In June, Alnylam’s Director of Research David Bumcrot confirmed that the company was planning to file an IND on a PCSK9 drug before the end of this year (see RNAi News, 6/28/2007). However, the company’s liver cancer drug candidate could fill this slot, Maraganore said last week.
“Both the PCSK9 program and the [liver cancer] program … are in active stages of development right now … [but] it’s too soon to tell which one will come out first” into the clinic, he said during the conference call. “Even though we announced this liver cancer program after the [PCSK9] program, we obviously had been doing quite a bit of work in that area in advance.”
The timing of an IND filing “depends on [results from] the completion of … the studies that support the right dosing regimen in initial clinical studies. That’s really what’s guiding where the timing will go on those programs,” Maraganore added.
Alnylam’s liver cancer drug, called ALN-VSP01, comprises two siRNAs targeting vascular endothelial growth factor and kinesin spindle protein, respectively.
For the second quarter, Alnylam’s net loss rose to $12.7 million, or $0.34 per share, from $9.9 million, or $0.31 per share, a year earlier.

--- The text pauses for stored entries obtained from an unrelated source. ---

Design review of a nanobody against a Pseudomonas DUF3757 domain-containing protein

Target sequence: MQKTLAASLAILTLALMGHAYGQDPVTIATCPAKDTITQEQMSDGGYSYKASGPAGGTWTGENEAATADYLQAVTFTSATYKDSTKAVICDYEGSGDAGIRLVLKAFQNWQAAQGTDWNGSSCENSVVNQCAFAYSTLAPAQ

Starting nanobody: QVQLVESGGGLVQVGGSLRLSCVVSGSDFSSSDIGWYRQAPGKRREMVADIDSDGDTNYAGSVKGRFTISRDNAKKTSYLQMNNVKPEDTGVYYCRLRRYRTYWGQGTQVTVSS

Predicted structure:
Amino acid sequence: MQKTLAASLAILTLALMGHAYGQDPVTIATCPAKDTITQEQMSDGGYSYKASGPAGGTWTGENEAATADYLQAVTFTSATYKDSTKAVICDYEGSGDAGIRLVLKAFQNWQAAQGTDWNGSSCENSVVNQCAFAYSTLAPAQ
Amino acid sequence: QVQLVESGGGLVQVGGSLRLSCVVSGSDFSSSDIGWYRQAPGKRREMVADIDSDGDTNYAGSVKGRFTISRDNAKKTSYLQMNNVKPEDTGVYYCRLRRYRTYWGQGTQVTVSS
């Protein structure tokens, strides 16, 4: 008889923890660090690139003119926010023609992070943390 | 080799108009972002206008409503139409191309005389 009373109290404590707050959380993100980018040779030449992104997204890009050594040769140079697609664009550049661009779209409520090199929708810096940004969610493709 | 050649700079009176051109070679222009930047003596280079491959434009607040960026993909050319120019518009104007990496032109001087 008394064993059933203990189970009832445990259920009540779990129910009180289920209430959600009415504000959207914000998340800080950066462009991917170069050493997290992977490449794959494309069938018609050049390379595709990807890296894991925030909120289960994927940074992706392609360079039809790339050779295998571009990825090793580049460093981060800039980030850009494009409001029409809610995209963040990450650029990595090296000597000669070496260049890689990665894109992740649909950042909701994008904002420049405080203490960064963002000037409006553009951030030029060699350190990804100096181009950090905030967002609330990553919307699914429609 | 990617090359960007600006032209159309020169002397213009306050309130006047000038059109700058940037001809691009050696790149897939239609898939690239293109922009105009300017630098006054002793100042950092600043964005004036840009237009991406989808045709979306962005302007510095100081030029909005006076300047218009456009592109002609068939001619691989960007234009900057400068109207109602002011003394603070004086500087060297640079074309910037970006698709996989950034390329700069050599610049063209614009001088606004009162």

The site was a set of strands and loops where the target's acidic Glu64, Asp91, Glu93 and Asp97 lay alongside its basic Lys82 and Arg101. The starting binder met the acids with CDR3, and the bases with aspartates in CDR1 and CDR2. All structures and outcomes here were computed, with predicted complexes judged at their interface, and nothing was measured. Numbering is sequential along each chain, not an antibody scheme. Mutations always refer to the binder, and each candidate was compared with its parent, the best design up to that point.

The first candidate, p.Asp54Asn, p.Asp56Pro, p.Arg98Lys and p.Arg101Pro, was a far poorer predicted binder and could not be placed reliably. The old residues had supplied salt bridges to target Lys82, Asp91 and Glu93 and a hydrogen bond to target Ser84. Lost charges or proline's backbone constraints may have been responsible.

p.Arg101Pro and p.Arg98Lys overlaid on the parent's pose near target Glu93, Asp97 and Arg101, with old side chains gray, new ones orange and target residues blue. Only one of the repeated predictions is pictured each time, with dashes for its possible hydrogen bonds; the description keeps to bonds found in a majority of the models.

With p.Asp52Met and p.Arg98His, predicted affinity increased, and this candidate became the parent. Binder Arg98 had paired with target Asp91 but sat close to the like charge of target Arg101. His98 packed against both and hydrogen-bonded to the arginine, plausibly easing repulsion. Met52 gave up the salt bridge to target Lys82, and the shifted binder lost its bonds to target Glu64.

Revenues in the quarter jumped to $9.1 million from $6 million and included $4.4 million in cost reimbursement and amortization revenues related to Alnylam’s collaboration with Novartis.
Research and development spending, meanwhile, climbed to $18.8 million in the quarter from $12.6 million in the same period last year reflecting higher external service costs associated with Alnylam’s preclinical programs in hypercholesterolemia, liver cancer, and Ebola, as well as expenses associated with the clinical development of ALN-RSV01.
General and administrative costs in the second quarter edged up to $5.3 million from $4.5 million the year before.
As of June 30, Alnylam had cash, cash equivalents, and marketable securities totaling $194.8 million.
The company expects to finish 2007 with more than $435 million, compared with earlier estimates of more than $180 million, largely as a result of upfront payments and an equity investment by Roche under the firms’ recent collaboration (see RNAi News, 7/12/2007).